Nuestra facilidad para ofendernos

Opinión

Desde hace un tiempo, acentuado aún más con mi ingreso en la universidad, me sorprende que cada vez parezca que haya que ser mucho más cauteloso a la hora de formular consideraciones por si estas pueden resultar ofensivas. Entiendo que la lógica nos une a la mayoría.
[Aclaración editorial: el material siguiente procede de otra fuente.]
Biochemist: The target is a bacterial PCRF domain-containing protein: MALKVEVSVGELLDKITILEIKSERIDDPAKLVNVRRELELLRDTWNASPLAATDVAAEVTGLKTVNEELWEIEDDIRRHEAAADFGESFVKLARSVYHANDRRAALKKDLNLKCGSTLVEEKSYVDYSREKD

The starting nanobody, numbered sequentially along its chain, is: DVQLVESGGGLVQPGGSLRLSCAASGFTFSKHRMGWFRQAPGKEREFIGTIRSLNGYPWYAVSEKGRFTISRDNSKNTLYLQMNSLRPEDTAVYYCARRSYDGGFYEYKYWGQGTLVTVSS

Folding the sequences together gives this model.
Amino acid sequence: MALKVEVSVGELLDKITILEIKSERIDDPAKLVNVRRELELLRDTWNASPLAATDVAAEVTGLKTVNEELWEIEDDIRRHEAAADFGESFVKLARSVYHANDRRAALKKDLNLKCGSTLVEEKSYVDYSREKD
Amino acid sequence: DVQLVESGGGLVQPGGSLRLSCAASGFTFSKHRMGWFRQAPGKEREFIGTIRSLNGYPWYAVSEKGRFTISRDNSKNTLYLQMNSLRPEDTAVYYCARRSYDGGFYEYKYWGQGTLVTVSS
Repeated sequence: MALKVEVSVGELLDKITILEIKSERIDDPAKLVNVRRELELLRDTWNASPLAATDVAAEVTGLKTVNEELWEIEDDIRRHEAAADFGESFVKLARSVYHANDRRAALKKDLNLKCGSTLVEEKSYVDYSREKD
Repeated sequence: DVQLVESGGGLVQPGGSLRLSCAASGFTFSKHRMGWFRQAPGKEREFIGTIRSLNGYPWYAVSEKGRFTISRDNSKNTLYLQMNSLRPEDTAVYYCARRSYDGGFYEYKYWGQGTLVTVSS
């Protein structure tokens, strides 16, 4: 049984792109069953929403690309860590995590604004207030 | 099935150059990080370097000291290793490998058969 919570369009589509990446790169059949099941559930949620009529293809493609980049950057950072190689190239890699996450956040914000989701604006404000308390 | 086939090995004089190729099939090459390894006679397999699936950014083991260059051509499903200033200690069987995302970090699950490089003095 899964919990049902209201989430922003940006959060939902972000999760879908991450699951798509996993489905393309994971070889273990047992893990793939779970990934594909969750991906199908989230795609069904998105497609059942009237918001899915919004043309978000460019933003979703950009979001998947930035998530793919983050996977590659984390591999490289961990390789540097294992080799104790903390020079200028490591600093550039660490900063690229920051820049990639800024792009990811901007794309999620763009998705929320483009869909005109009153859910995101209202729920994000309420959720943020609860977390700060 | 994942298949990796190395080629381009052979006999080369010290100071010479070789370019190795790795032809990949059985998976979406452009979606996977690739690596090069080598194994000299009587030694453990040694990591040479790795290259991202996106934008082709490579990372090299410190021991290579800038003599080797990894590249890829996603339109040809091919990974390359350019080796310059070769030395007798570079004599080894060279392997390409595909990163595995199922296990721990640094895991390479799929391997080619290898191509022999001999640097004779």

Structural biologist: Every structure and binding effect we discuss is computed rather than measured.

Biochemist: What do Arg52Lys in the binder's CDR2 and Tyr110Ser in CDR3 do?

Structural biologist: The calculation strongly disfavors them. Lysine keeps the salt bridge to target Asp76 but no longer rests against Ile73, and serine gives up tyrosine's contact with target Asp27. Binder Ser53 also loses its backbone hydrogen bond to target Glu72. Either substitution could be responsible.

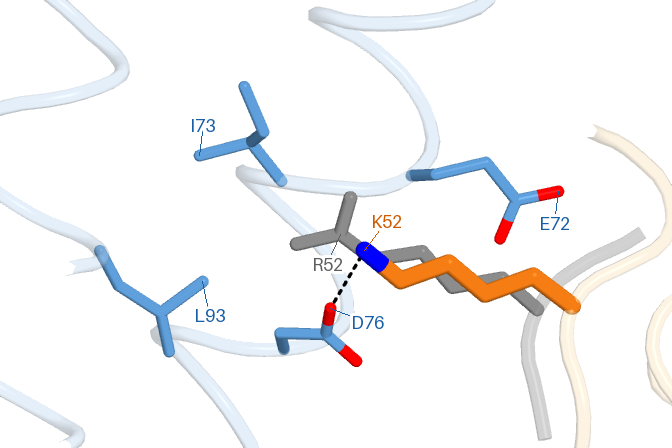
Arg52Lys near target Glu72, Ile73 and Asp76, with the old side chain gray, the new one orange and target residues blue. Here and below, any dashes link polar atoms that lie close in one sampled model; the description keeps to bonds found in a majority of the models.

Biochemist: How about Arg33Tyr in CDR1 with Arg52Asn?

Sabemos diferenciar cuando un mensaje ha sido emitido con la clara intención de ofensa, cuando sin ánimo de perjudicar ninguna conciencia, cuando el único afán, lícito, es el de establecer una comunicación jocosa, distendida, entre iguales.

Las redes sociales vienen a convertir el universo individual de cada uno en una exposición sesgada de lo privado hacia un mundo en el que cada vez se es menos selectivo a la hora de compartir contenidos. Vinieron para globalizar la comunicación, para liberalizarla, para acercarnos más los unos a los otros.

Nuevas políticas vienen a implantar modelos de sociedad mucho más integradores, más exigentes a la hora de reclamar lo que entendemos como derechos adquiridos por el simple hecho de nacer y vivir. Sin embargo, a la par, nos vamos separando cada vez más. La conformación de grupos con afinidades políticas, semejanzas en la libre elección sexual, amantes de los animales y un sinfin de analogías que podemos encontrar y sentir hacia nuestros iguales, no vienen a transformar la sociedad en un todo unitario, con ansias de compromiso global y colaboración. Antes bien, genera pequeños entes grupales, cada vez más cerrados y menos dispuestos a albergar dentro de ellos a los que puedan pensar, opinar y sentir de manera diferente.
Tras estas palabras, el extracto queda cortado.